I feel as if a lot of modern images suffer from an ontological raison d’etre–namely, the image you capture is better than the image you don’t because the former exists and the latter does not.

All sorts of justifications are employed to shore up this rationale: if I don’t take a photo I won’t remember or it seemed to suggest something that would make a pretty picture.

I call bullshit on both. On the one hand the notion that folks need to Instagram every prettily plated meal and a trendy eatery cheapens the notion of persistence of memory. I’m sure it was good and all but are the huevos rancheros you had a brunch really something you want to remember ten years from now? (It’s like they teach you early on in film making–there’s no need to shoot coverage of a scene with closeup inserts that show the protagonists movements. He grabs something off the counter and picks up something else on vanity in the vestibule. It’s unnecessary to show a close-up of his wallet and his keys, respectively; unless either figure prominently later in the plot.*)

But the second impetus–it seemed like it would make a pretty picture–is, at least, more fundamentally honest in that it assumes that someone else seeing the image will through seeing it gain something.

The proliferation of ready-at-hand imaging devices has not materially improved image making. This is due to the fact that the vast majority of the impetus to create images is grounded in the capitalist act of conspicuous consumption. It’s not enough that I eat and remember what I ate, it’s necessary to show that one is eating here there or having this or that unmediated experience.

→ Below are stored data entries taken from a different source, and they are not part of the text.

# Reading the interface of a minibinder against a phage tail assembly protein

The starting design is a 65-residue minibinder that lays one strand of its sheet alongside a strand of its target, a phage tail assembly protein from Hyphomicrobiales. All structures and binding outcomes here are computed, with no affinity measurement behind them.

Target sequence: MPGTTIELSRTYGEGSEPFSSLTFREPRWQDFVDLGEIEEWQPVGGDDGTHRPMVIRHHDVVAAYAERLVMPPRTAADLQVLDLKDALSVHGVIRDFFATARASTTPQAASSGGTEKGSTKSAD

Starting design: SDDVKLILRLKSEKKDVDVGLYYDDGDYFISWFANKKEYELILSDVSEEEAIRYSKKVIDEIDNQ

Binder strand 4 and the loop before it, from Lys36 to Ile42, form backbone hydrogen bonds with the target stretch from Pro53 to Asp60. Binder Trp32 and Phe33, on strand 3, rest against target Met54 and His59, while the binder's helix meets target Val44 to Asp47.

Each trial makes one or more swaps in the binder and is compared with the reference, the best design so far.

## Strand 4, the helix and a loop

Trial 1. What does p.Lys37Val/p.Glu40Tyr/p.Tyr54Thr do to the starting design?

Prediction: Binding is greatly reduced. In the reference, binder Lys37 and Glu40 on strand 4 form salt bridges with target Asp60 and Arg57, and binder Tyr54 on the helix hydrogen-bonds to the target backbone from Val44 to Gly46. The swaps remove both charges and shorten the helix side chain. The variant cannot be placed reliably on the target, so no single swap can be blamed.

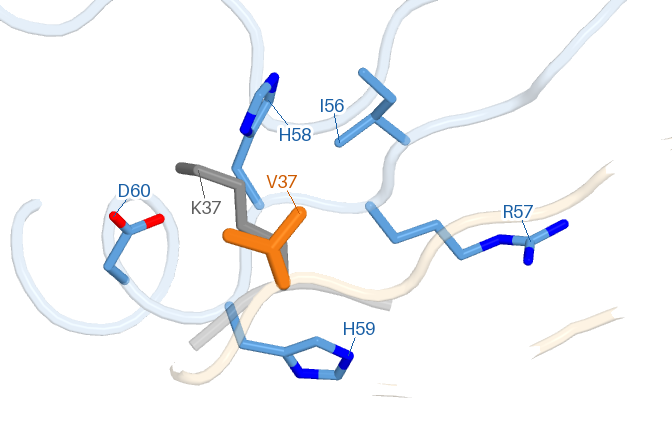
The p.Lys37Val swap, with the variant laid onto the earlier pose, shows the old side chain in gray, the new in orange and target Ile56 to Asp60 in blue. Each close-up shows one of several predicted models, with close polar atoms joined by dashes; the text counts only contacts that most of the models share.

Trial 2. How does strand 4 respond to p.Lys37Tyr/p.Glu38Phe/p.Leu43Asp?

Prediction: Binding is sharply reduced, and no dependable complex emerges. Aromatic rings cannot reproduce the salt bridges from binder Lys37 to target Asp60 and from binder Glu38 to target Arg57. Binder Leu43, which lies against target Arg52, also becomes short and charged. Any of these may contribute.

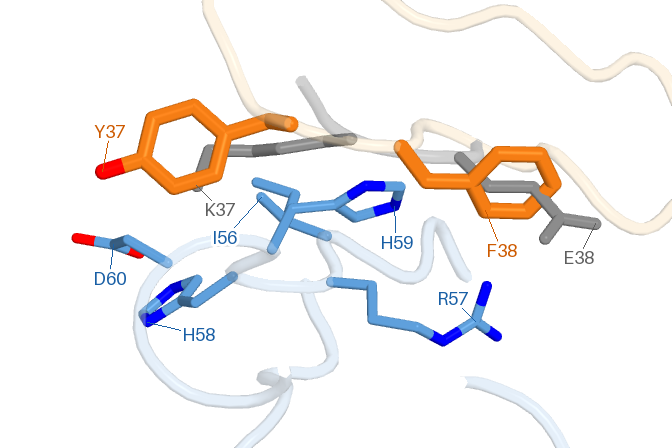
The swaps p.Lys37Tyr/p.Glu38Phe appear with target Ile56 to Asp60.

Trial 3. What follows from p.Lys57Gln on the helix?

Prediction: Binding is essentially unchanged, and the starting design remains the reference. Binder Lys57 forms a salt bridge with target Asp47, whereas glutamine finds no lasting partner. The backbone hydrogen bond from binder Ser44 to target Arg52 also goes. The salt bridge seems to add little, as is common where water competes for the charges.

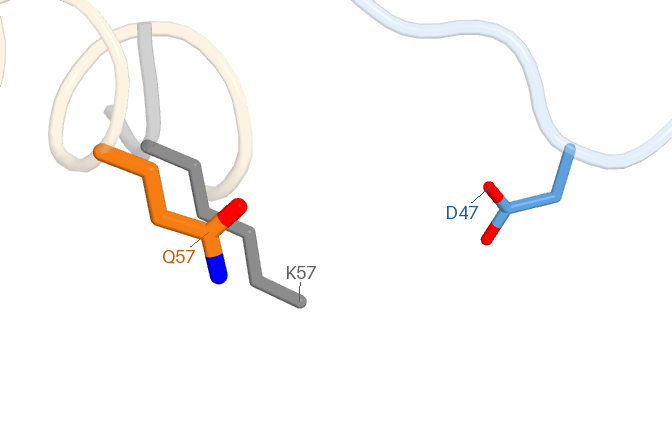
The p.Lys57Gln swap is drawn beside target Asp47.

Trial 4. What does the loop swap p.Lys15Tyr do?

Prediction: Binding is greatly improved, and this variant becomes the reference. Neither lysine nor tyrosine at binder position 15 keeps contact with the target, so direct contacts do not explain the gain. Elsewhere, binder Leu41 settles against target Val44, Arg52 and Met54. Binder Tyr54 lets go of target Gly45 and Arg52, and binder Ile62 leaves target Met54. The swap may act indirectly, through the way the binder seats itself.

It gets even worse with porn. Consumers of erotic content are spoon fed a stylized and highly unrealistic version of sexuality. What I always find so completely bonkers about that is that–by and large–when folks set out to produce DIY porn, instead of asking themselves how do I convey what my experience of sex is like (or perhaps better: inquiring as to why they have the urge to produce such content and then exploring how to place what they want to show in line with what they create), porn provides an easily replicable template for making you the porn star or starlet of your own triple X scene.)

The above is–to my eye–quite different. It’s clear that the audience is seeing something pornographic in nature but the focus is on the expression of an intense, in-the-moment experience of physical pleasure. Yeah, it’s goes way too dark in areas and the shadow cast by the tripod in the upper left corner is detrimental to the immersive effect the image seems to be seeking; but, the way she’s looking back over her shoulder isn’t something that could be easily staged.